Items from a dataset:
—————
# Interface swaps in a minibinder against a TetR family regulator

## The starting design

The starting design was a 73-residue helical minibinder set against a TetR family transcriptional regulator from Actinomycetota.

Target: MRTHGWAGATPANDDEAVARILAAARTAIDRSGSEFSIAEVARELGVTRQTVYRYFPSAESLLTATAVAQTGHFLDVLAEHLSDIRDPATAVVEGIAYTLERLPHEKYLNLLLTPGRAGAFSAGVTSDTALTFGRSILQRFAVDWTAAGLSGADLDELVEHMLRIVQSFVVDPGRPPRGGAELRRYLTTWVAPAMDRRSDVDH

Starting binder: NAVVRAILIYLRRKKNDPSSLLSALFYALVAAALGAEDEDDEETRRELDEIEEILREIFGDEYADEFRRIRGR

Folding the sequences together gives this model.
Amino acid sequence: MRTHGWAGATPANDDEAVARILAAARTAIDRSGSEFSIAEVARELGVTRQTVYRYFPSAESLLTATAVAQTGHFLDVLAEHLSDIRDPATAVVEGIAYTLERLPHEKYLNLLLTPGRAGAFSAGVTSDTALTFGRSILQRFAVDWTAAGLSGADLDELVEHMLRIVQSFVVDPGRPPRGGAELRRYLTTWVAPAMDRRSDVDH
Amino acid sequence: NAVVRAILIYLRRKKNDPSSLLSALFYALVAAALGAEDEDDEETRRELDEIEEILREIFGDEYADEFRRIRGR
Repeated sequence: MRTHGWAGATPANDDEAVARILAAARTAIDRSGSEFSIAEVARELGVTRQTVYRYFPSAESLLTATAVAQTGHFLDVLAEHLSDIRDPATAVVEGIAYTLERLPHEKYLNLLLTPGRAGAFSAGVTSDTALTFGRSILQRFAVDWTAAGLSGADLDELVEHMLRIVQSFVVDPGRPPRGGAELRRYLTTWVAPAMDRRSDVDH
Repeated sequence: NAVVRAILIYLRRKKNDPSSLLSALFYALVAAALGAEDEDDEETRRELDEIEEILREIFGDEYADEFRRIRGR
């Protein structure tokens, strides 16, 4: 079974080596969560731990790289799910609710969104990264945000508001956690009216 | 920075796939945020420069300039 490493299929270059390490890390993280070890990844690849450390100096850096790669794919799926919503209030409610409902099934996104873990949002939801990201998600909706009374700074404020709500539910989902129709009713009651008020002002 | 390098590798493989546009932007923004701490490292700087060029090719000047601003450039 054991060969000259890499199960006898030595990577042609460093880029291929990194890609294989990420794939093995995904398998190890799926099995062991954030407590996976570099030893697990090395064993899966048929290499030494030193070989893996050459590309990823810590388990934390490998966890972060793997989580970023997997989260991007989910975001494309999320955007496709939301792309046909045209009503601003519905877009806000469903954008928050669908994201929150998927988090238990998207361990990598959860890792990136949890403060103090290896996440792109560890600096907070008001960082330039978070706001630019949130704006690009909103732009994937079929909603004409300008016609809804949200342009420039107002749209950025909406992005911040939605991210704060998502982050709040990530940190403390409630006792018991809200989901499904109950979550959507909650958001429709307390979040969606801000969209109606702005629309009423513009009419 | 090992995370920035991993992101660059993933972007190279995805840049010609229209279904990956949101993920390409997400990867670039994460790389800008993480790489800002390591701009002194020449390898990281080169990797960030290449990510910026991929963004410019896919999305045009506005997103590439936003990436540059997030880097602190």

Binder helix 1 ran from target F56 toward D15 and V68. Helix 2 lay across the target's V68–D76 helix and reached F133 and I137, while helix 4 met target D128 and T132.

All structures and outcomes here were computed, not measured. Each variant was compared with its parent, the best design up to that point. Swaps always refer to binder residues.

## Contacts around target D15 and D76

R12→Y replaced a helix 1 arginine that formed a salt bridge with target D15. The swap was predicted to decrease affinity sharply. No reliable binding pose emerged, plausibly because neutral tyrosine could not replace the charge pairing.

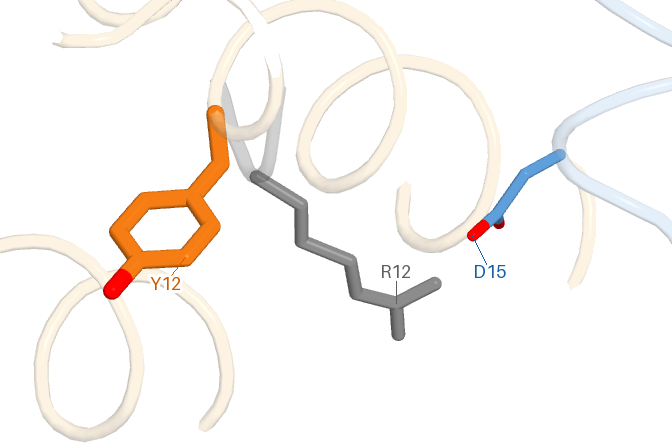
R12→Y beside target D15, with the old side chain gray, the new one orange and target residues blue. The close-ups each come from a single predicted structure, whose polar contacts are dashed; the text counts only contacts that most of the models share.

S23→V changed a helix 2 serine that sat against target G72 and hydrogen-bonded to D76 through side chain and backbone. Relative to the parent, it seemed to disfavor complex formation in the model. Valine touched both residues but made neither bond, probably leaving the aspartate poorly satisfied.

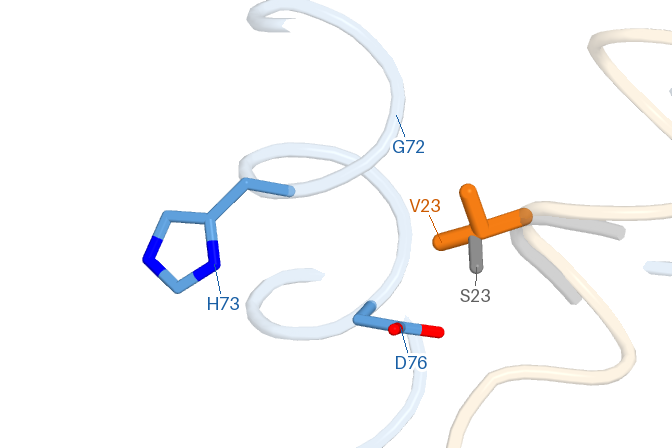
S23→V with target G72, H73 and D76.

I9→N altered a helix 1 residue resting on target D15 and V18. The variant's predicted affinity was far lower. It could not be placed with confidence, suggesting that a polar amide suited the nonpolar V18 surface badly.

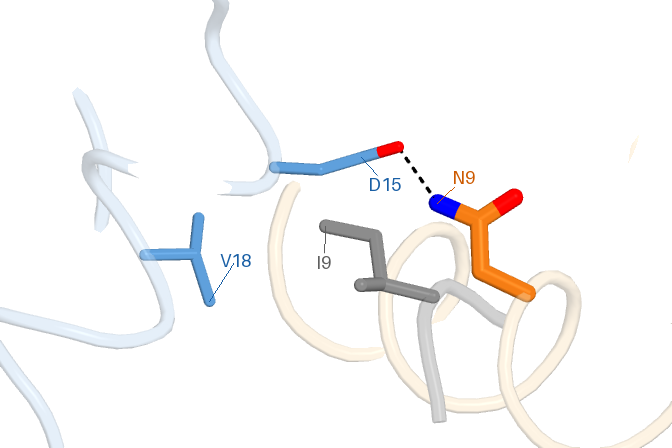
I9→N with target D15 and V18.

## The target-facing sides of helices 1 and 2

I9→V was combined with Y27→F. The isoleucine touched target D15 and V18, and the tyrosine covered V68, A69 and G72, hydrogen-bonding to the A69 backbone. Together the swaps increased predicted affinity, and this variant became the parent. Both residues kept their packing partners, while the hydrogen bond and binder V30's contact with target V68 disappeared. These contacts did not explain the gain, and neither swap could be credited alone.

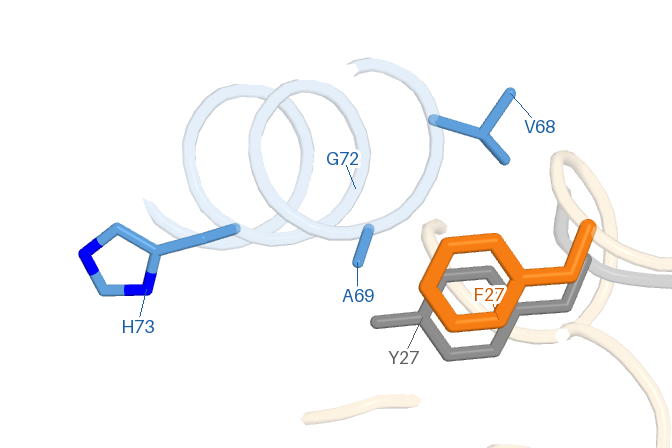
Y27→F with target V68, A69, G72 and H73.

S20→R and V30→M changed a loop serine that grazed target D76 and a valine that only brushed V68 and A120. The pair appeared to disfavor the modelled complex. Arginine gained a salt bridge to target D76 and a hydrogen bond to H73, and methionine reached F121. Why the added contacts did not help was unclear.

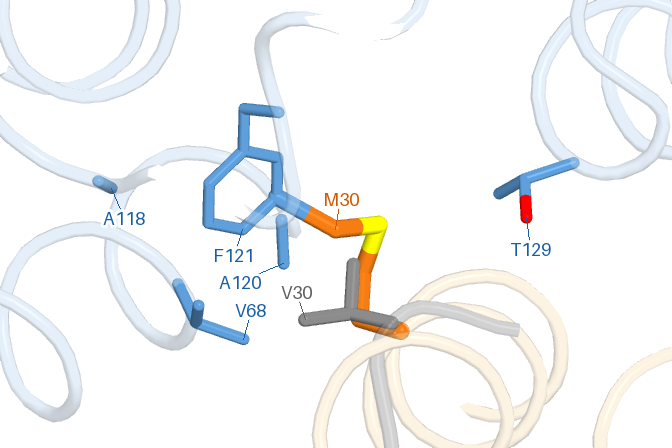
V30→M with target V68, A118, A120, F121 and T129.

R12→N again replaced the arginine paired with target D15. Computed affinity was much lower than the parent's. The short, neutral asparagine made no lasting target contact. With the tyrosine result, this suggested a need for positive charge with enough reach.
—————
**What the exercise asks**:
Search the entries for the string "salt". Copy every line that has it.

**Answer space**:
R12→Y replaced a helix 1 arginine that formed a salt bridge with target D15. The swap was predicted to decrease affinity sharply. No reliable binding pose emerged, plausibly because neutral tyrosine could not replace the charge pairing.
S20→R and V30→M changed a loop serine that grazed target D76 and a valine that only brushed V68 and A120. The pair appeared to disfavor the modelled complex. Arginine gained a salt bridge to target D76 and a hydrogen bond to H73, and methionine reached F121. Why the added contacts did not help was unclear.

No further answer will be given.